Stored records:
━━━━━━━━━━
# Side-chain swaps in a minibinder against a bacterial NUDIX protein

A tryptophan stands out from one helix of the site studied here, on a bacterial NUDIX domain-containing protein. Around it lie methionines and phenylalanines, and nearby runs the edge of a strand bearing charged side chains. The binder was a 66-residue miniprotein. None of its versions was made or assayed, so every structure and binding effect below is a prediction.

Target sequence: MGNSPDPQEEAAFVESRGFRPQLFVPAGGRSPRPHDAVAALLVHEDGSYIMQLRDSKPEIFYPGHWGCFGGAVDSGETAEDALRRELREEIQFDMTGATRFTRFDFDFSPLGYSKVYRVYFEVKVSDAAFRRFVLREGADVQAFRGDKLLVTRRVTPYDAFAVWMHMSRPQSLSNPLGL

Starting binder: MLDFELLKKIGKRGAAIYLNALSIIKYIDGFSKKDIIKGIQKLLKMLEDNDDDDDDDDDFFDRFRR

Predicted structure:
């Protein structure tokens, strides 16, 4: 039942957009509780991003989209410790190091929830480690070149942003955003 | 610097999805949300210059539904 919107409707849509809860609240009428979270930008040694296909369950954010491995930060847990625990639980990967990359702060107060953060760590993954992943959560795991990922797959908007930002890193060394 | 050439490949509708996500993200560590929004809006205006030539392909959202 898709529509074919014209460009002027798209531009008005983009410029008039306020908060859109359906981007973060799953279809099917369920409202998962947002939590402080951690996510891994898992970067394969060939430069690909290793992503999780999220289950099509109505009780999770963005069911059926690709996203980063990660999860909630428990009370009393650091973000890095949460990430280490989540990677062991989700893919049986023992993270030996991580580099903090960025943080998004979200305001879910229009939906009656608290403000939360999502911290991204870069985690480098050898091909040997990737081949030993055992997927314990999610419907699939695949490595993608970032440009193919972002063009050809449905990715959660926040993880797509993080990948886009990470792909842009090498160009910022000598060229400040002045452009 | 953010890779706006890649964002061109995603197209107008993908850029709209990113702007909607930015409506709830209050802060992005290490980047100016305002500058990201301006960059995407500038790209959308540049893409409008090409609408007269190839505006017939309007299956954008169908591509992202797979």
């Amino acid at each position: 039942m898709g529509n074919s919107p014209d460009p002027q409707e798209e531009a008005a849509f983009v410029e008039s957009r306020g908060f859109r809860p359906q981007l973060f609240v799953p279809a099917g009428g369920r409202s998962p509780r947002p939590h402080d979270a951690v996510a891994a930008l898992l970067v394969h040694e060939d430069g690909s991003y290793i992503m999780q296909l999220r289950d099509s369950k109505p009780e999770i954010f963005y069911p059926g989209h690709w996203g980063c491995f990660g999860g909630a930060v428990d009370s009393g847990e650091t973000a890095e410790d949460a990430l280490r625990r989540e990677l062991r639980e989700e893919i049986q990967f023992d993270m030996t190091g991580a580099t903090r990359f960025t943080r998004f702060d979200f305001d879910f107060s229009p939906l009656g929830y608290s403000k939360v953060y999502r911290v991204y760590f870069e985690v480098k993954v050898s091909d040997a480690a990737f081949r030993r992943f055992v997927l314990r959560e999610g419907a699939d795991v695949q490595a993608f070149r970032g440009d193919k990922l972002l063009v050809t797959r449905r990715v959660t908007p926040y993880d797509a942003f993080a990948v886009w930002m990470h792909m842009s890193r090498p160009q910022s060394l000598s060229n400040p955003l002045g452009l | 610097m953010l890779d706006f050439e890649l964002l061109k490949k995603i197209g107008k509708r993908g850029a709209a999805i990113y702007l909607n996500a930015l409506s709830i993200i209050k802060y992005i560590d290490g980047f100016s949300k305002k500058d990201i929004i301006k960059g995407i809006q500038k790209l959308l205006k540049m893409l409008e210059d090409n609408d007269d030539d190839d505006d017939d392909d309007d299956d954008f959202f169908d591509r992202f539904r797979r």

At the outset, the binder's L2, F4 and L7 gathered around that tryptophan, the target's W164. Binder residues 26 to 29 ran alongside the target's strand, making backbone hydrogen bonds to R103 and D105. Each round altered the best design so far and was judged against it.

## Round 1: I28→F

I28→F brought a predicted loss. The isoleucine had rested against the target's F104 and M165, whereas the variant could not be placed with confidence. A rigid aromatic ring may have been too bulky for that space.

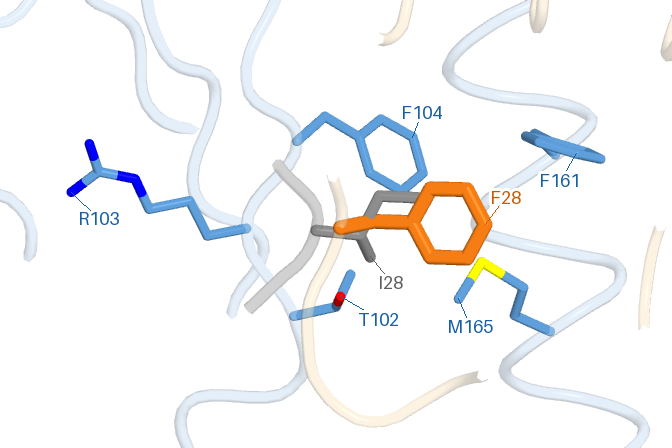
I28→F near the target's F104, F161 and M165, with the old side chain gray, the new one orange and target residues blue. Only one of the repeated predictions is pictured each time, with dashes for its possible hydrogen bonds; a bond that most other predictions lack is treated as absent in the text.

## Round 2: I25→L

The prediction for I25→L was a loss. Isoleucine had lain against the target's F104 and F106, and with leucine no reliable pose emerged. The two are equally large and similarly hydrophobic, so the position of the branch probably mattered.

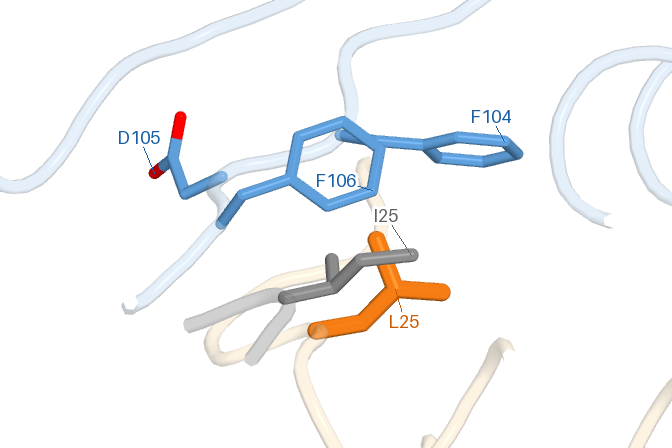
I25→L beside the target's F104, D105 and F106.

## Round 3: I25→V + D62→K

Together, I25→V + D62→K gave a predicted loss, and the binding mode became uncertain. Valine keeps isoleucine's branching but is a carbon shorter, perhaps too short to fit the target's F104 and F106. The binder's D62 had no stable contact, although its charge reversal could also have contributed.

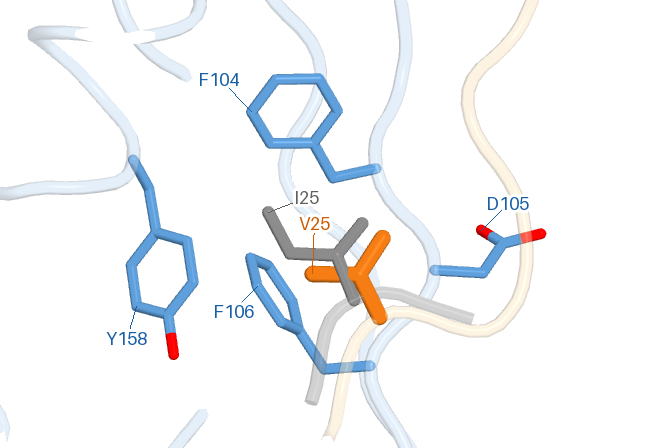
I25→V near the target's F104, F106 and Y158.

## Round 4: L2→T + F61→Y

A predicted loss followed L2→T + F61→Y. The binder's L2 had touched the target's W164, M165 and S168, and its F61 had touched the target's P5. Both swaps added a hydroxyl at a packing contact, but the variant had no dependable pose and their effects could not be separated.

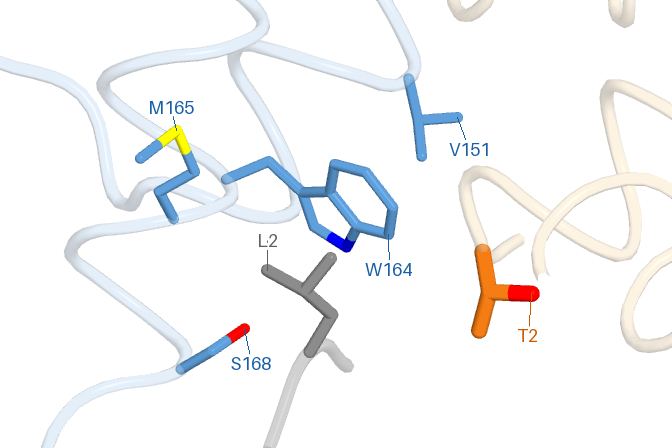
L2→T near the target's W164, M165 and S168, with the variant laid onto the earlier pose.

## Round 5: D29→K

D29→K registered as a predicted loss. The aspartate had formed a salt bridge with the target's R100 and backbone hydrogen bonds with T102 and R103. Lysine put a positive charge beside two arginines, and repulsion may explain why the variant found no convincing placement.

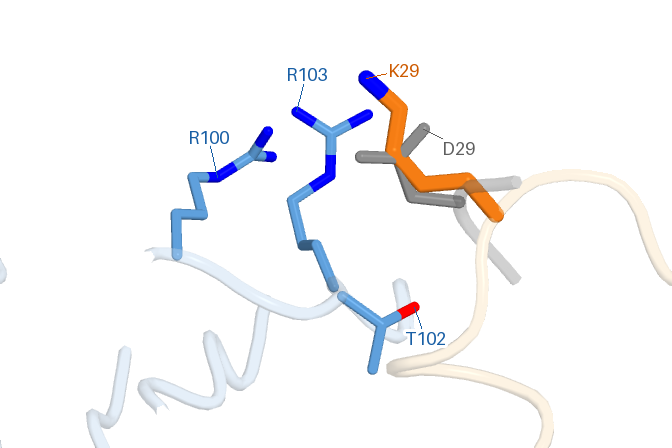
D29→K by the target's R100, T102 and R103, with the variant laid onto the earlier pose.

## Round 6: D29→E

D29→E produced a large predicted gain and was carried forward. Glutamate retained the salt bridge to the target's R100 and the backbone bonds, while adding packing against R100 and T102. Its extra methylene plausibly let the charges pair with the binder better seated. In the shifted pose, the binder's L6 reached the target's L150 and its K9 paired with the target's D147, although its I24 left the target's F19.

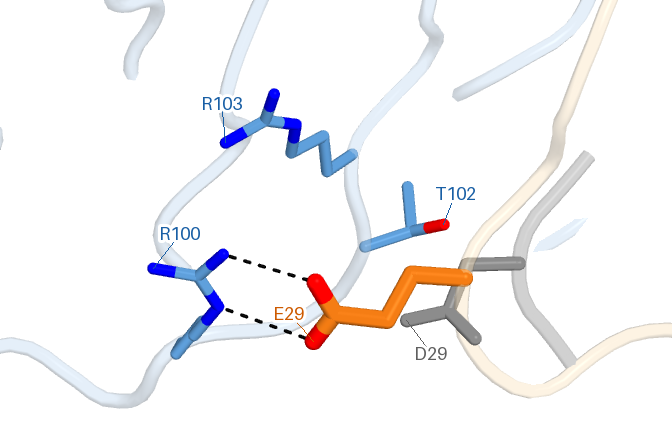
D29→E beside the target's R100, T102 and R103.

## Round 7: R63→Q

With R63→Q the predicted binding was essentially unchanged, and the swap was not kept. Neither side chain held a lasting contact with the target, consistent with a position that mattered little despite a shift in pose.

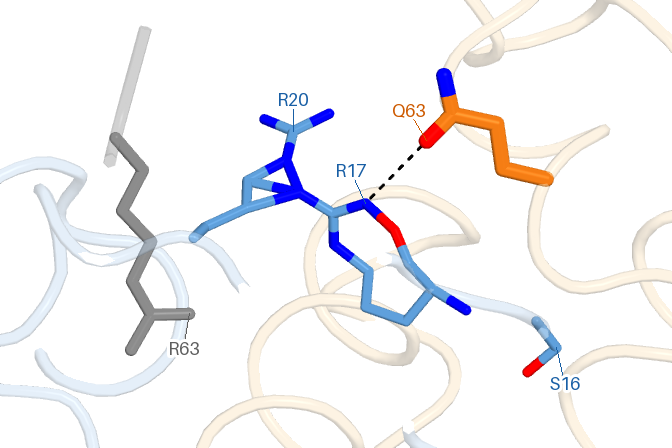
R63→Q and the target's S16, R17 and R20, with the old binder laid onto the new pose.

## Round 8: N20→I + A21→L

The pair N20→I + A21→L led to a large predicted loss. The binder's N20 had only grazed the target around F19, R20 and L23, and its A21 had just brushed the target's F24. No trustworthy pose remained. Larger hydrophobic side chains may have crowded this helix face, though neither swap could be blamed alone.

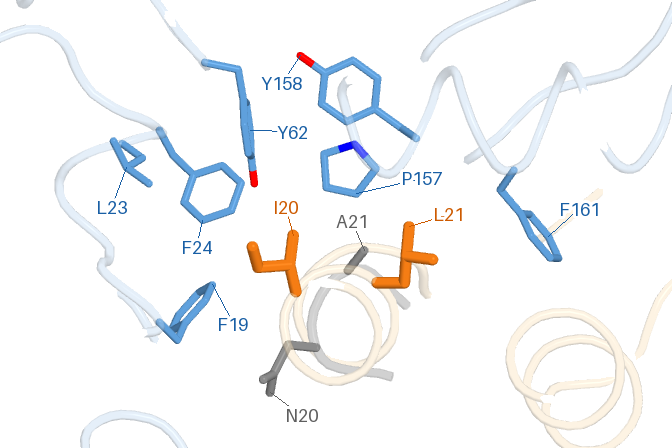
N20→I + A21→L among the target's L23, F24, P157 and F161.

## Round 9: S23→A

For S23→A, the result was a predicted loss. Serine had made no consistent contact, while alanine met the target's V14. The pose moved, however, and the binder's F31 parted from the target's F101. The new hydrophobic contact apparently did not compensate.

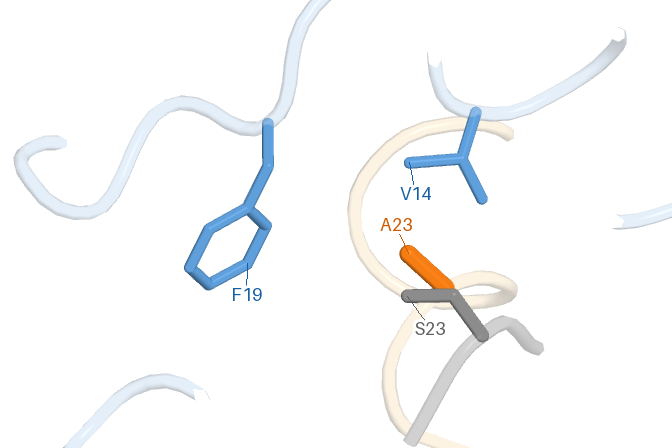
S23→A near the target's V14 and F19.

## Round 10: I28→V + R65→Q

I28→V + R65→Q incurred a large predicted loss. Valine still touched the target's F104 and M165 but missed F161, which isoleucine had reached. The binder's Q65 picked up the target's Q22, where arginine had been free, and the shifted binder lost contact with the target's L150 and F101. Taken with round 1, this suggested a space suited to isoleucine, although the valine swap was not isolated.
━━━━━━━━━━
_Problem statement_:
Exact copy, pictures excluded: from the line with "At the outset, the" up to and including the line with "## Round 2: I25→L" in the data above.

_The completed task_:
At the outset, the binder's L2, F4 and L7 gathered around that tryptophan, the target's W164. Binder residues 26 to 29 ran alongside the target's strand, making backbone hydrogen bonds to R103 and D105. Each round altered the best design so far and was judged against it.

## Round 1: I28→F

I28→F brought a predicted loss. The isoleucine had rested against the target's F104 and M165, whereas the variant could not be placed with confidence. A rigid aromatic ring may have been too bulky for that space.

I28→F near the target's F104, F161 and M165, with the old side chain gray, the new one orange and target residues blue. Only one of the repeated predictions is pictured each time, with dashes for its possible hydrogen bonds; a bond that most other predictions lack is treated as absent in the text.

## Round 2: I25→L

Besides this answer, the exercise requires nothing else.